Try it.
If a line in the records below contains the word "this", return that line.

BEGIN Material for the task

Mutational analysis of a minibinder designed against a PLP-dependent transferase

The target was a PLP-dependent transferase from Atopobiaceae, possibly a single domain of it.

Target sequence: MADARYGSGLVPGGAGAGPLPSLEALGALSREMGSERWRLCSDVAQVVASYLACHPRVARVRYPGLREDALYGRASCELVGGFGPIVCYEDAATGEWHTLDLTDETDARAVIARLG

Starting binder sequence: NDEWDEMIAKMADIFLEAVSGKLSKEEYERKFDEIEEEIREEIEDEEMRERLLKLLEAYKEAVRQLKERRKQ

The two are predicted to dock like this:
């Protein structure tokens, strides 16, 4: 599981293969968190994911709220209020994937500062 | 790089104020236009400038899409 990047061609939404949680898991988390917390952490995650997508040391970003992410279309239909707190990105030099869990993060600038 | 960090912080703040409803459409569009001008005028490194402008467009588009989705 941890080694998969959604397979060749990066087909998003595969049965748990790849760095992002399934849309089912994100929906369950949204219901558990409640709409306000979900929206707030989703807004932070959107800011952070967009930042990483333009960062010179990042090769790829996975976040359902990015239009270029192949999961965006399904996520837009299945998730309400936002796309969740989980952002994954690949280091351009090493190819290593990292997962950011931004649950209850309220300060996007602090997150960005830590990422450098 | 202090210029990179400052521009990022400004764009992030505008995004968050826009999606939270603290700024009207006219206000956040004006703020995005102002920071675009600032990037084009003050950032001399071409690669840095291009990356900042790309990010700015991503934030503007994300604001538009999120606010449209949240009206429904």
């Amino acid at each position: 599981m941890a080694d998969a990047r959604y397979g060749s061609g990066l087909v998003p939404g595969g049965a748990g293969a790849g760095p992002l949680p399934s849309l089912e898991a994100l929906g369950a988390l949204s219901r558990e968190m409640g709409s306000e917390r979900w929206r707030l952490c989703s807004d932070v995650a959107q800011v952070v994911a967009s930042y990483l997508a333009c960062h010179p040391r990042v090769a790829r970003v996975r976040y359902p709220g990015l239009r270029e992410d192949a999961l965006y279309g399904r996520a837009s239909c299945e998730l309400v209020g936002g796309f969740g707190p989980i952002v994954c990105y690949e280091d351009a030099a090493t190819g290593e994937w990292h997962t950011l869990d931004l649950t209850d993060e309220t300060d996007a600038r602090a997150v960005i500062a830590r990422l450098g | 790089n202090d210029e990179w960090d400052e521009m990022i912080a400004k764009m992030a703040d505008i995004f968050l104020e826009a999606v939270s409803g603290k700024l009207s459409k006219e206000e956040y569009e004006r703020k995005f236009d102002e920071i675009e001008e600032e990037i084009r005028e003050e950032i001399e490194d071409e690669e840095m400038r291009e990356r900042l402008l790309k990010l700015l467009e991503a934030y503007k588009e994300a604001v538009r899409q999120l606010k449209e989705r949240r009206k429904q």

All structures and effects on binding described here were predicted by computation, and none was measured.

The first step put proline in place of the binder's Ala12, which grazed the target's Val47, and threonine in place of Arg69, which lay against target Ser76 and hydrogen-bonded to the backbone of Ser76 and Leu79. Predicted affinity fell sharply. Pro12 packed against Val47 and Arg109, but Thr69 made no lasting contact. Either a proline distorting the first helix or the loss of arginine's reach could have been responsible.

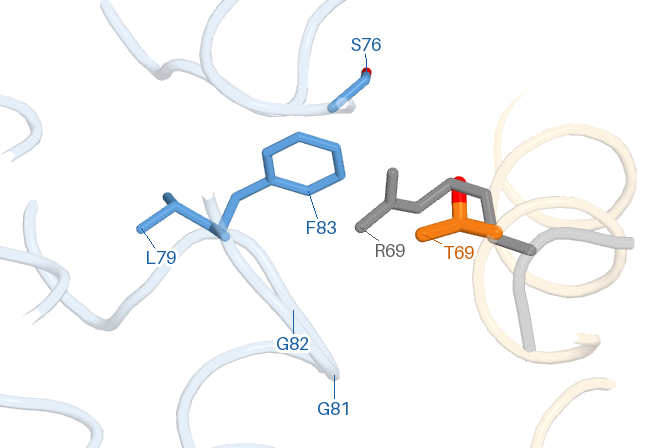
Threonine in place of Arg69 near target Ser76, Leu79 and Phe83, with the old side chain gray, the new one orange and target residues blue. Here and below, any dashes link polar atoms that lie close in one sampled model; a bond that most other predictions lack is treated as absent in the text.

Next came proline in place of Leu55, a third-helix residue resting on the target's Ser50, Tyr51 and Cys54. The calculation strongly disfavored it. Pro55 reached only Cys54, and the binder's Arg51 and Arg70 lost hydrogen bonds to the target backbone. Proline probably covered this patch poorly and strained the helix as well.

END Material for the task

Response to the task.
The two are predicted to dock like this:
Next came proline in place of Leu55, a third-helix residue resting on the target's Ser50, Tyr51 and Cys54. The calculation strongly disfavored it. Pro55 reached only Cys54, and the binder's Arg51 and Arg70 lost hydrogen bonds to the target backbone. Proline probably covered this patch poorly and strained the helix as well.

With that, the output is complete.